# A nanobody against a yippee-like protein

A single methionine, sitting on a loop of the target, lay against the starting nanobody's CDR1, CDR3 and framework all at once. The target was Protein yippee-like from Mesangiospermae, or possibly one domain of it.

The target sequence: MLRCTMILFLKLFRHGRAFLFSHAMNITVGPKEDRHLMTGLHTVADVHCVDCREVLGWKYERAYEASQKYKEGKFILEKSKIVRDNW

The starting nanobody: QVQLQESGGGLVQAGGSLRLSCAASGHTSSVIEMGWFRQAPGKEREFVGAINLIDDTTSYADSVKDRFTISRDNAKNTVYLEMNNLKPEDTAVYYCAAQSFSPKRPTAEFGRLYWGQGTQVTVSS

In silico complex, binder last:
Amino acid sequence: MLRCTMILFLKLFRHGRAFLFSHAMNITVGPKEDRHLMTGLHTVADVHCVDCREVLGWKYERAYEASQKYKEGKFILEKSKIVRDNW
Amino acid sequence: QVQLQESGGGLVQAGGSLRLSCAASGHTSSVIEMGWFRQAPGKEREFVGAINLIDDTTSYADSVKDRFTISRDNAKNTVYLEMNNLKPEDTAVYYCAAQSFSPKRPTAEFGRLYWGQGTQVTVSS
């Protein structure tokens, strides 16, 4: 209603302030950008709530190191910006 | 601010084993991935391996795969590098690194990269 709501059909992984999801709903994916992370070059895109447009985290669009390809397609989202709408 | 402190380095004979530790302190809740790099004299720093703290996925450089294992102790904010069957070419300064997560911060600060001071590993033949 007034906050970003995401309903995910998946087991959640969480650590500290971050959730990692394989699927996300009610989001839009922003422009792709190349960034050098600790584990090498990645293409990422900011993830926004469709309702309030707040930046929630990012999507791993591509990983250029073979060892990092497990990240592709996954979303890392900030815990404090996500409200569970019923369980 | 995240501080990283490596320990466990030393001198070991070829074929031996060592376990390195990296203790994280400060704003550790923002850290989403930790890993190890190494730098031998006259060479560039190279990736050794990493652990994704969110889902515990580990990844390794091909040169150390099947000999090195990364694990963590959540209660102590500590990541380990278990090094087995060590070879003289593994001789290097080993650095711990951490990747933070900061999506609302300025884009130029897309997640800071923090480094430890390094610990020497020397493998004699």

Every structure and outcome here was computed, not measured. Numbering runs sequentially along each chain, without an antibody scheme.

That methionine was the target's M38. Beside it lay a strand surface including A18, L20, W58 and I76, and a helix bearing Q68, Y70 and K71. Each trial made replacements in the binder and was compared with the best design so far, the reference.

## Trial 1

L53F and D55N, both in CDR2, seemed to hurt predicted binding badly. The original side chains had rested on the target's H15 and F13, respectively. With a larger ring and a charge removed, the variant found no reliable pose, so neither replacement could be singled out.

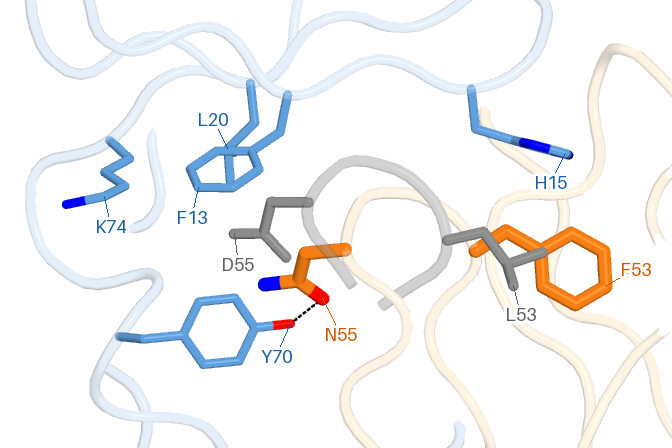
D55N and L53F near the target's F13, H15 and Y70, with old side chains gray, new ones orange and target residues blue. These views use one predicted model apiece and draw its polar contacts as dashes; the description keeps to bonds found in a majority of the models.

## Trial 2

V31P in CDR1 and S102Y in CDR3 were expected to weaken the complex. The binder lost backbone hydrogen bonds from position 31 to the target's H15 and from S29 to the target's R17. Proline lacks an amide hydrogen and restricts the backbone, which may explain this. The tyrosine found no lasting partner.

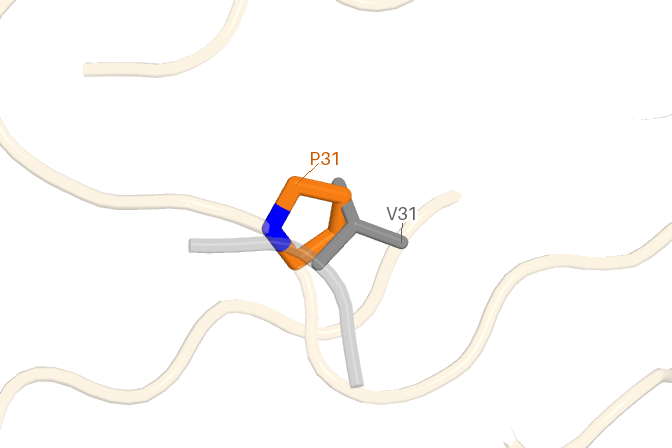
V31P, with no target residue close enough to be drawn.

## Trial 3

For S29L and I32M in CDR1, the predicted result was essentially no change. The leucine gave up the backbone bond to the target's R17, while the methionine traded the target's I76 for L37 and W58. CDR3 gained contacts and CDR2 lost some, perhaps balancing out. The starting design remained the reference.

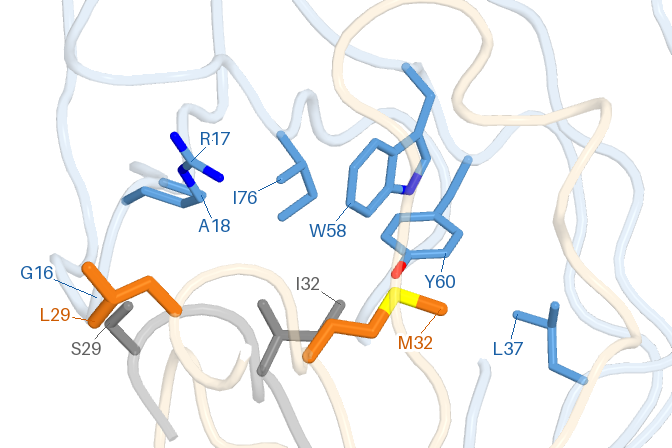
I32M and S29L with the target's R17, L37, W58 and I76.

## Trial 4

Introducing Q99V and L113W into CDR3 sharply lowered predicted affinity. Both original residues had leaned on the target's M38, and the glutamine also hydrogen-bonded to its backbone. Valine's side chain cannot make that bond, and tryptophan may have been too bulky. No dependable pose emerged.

● ● ● ● ● ● ●

WHAT THE TASK REQUIRES
Copy down every line of the material above that includes the string "predicted".

ANSWER TO THIS EXERCISE
L53F and D55N, both in CDR2, seemed to hurt predicted binding badly. The original side chains had rested on the target's H15 and F13, respectively. With a larger ring and a charge removed, the variant found no reliable pose, so neither replacement could be singled out.
D55N and L53F near the target's F13, H15 and Y70, with old side chains gray, new ones orange and target residues blue. These views use one predicted model apiece and draw its polar contacts as dashes; the description keeps to bonds found in a majority of the models.
For S29L and I32M in CDR1, the predicted result was essentially no change. The leucine gave up the backbone bond to the target's R17, while the methionine traded the target's I76 for L37 and W58. CDR3 gained contacts and CDR2 lost some, perhaps balancing out. The starting design remained the reference.
Introducing Q99V and L113W into CDR3 sharply lowered predicted affinity. Both original residues had leaned on the target's M38, and the glutamine also hydrogen-bonded to its backbone. Valine's side chain cannot make that bond, and tryptophan may have been too bulky. No dependable pose emerged.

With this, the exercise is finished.